Public school in Mill Hill, London

Mill Hill School is a 13–18 co-educational private, day and boarding school in Mill Hill, London, England that was established in 1807. It is a member of the Headmasters' and Headmistresses' Conference.

==History==
A committee of Nonconformist merchants and ministers, including John Pye-Smith founded the school, originally called Mill Hill Grammar School, for boys on 25 January 1807. They located it sufficiently distant of London at that time, because of "dangers both physical and moral awaiting youth while passing through the streets of a large, crowded and corrupt city". A boarding house was opened in the residence once occupied by Peter Collinson, with about 20 boys. John Atkinson was the first headmaster and chaplain until 1810. (Note: John Atkinson was later head of Wymondley College.)

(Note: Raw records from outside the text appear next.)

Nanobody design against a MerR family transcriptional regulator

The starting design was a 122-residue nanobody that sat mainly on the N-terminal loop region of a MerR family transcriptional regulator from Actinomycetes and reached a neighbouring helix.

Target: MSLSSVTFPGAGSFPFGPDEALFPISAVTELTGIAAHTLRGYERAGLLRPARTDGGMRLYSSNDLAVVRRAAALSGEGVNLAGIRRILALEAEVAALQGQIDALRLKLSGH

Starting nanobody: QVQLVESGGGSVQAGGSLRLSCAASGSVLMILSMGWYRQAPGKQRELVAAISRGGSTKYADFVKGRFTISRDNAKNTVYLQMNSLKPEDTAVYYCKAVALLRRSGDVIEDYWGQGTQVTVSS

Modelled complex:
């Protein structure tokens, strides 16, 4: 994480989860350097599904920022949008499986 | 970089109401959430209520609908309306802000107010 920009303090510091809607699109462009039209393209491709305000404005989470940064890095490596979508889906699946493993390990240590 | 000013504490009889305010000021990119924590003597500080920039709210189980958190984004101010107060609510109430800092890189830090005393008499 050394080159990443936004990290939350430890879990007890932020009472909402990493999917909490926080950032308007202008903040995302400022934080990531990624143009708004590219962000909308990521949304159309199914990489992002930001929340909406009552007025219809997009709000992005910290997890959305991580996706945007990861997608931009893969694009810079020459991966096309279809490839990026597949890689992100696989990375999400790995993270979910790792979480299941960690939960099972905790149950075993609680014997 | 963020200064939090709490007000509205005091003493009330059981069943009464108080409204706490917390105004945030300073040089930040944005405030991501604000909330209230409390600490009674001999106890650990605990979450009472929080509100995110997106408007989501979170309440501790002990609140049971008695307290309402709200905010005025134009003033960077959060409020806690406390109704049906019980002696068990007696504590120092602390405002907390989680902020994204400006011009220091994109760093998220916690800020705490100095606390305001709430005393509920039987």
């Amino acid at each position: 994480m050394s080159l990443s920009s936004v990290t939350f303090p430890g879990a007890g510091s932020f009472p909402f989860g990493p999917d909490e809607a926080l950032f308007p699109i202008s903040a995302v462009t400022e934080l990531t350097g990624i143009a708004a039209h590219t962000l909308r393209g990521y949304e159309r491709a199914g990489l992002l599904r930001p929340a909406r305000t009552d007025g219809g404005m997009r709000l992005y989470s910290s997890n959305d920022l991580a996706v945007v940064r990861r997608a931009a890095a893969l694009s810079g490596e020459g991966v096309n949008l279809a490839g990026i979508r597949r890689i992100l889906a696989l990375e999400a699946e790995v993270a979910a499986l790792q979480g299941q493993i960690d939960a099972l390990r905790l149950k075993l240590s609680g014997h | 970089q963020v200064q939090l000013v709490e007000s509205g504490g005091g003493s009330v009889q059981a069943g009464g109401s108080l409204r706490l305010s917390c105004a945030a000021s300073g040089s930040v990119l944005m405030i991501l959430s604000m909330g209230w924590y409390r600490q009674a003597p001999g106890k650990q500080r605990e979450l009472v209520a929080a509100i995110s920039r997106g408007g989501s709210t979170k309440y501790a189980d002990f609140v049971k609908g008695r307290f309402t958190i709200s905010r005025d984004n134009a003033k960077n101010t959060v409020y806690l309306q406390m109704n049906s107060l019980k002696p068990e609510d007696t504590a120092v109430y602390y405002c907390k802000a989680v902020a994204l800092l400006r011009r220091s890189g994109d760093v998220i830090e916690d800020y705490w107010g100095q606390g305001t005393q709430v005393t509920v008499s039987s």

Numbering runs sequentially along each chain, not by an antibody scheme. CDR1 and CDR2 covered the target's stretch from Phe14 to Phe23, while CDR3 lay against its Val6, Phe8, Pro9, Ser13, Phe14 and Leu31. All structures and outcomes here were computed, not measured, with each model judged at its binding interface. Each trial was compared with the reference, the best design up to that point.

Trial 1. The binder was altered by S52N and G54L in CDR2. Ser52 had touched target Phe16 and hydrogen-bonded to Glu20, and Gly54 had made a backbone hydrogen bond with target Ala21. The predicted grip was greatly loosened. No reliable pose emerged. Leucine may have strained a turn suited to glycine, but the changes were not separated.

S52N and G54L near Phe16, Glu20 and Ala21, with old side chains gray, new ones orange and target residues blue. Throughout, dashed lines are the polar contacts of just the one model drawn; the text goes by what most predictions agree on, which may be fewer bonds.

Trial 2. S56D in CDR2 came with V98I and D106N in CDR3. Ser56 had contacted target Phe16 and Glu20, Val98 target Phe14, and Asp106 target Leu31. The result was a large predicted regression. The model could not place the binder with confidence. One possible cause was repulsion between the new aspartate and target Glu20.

Mill Hill School occupies a 120 acre site, part of which formed the gardens of Ridgeway House, the house of the botanist Peter Collinson. He was one of the most important importers of rare and exotic plants into English gardens. Many of the species that he introduced to Mill Hill in the 18th century continue to grow today in the grounds of the School. In 1746 Collinson planted Britain's first hydrangea on the grounds, now located adjacent to School House.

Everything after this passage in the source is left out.